Ejes de una nueva gestión
El documento propone cuatro pilares que intentan redefinir el rol del directivo. El primero es la confianza, presentada como la condición necesaria para que el docente pierda el miedo a exponer sus errores. Le sigue el trabajo colaborativo, que exige trascender la simple división de tareas para reconocer las capacidades individuales de cada integrante. El liderazgo distribuido aparece como la estrategia clave para que la autoridad escolar delegue el poder, fomentando una autonomía real en el docente. Finalmente, el diálogo y la reflexión se posicionan como el corazón del CTE, buscando que las sesiones dejen de ser lecturas pasivas de circulares para transformarse en verdaderos espacios de deliberación pedagógica.
La Realidad Escolar
Aquí es donde las orientaciones oficiales se encuentran con la realidad de nuestras escuelas. ¿Puede florecer la «confianza» en un sistema que históricamente ha condicionado la permanencia y los incentivos docentes a la evaluación punitiva o a la carga administrativa excesiva?

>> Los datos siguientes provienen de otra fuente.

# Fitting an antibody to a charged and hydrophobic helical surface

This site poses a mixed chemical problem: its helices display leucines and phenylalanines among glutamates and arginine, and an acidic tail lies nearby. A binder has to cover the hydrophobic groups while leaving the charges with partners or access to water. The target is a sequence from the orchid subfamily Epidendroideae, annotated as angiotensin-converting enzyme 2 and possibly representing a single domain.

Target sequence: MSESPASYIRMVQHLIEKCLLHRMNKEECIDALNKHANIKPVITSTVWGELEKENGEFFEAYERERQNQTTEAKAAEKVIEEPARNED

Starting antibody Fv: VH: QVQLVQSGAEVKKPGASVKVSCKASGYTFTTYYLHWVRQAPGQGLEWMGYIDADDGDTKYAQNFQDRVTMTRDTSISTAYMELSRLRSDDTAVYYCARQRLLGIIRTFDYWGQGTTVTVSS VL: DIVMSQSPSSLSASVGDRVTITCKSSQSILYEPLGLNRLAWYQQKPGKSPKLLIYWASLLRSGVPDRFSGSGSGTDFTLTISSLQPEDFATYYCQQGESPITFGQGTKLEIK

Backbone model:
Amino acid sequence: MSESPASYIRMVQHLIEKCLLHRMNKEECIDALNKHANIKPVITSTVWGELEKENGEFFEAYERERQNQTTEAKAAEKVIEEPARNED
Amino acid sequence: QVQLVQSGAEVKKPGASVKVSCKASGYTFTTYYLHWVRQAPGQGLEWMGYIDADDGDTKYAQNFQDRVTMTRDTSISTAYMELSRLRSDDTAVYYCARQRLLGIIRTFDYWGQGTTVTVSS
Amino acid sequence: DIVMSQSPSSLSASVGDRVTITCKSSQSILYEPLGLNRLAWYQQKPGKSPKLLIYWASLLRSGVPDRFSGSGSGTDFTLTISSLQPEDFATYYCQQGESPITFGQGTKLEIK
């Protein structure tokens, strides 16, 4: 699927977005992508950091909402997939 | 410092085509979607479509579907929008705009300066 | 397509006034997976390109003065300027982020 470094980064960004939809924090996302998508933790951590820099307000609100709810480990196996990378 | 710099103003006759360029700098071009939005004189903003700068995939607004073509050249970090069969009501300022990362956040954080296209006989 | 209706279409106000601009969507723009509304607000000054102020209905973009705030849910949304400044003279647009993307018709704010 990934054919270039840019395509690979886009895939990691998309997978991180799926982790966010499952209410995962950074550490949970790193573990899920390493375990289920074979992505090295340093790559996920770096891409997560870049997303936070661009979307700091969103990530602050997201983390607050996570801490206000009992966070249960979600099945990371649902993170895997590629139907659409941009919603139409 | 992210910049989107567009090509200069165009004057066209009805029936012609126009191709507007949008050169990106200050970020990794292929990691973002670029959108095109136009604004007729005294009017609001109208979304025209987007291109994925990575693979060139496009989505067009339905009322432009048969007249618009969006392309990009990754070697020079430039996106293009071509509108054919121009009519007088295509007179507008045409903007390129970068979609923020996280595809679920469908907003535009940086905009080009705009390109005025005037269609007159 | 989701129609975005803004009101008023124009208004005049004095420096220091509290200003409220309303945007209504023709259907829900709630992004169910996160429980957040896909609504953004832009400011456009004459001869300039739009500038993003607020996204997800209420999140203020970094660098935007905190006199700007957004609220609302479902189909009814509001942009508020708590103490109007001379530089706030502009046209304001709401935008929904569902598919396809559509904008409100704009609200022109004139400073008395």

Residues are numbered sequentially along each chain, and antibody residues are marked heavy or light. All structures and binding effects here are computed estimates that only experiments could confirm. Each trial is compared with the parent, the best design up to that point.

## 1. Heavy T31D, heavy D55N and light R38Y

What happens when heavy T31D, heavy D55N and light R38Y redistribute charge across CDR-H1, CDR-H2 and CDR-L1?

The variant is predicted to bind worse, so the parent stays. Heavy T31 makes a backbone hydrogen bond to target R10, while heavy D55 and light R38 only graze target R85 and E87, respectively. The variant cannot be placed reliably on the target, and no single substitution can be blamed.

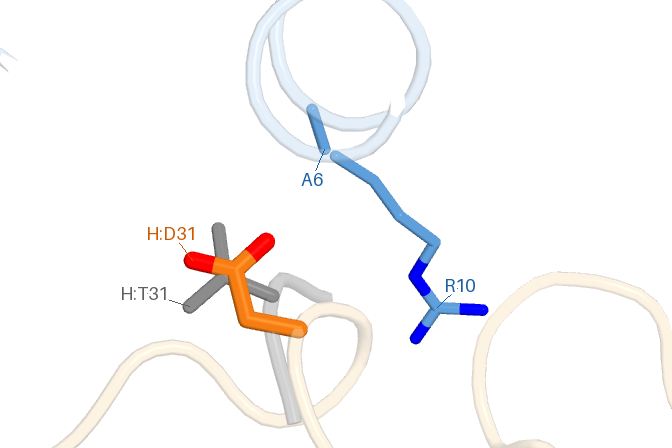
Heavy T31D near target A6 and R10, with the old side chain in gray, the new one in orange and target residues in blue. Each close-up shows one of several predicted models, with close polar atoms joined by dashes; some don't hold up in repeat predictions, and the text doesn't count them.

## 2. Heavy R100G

En el México profundo, el directivo muchas veces no actúa como «articulador de procesos humanos», sino como un gestor de crisis, mediador de conflictos comunitarios y receptor de una presión administrativa que deja poco margen para la «reflexión profunda».
La horizontalidad propuesta choca frontalmente con la estructura jerárquica de la supervisión, donde el directivo se siente, a su vez, presionado por cumplir con metas estandarizadas y entregables que poco tienen que ver con el aprendizaje en el aula. Si el tiempo dentro del CTE se consume llenando formatos o atendiendo urgencias administrativas, ¿es posible que el directivo asuma el rol de facilitador de comunidad sin primero ser liberado de su rol de burócrata? El riesgo es claro: que el discurso de la «comunidad profesional» se convierta en una etiqueta más que adorna las minutas, sin modificar la alienación pedagógica que viven muchos colectivos docentes.
¿Puede un directivo fomentar la autonomía docente cuando el propio sistema le exige resultados estandarizados y medibles a corto plazo?
¿Es el Consejo Técnico el espacio adecuado para construir comunidad, o debería ser, en realidad, el lugar donde se discuta cómo reducir la carga administrativa que nos impide ser comunidad?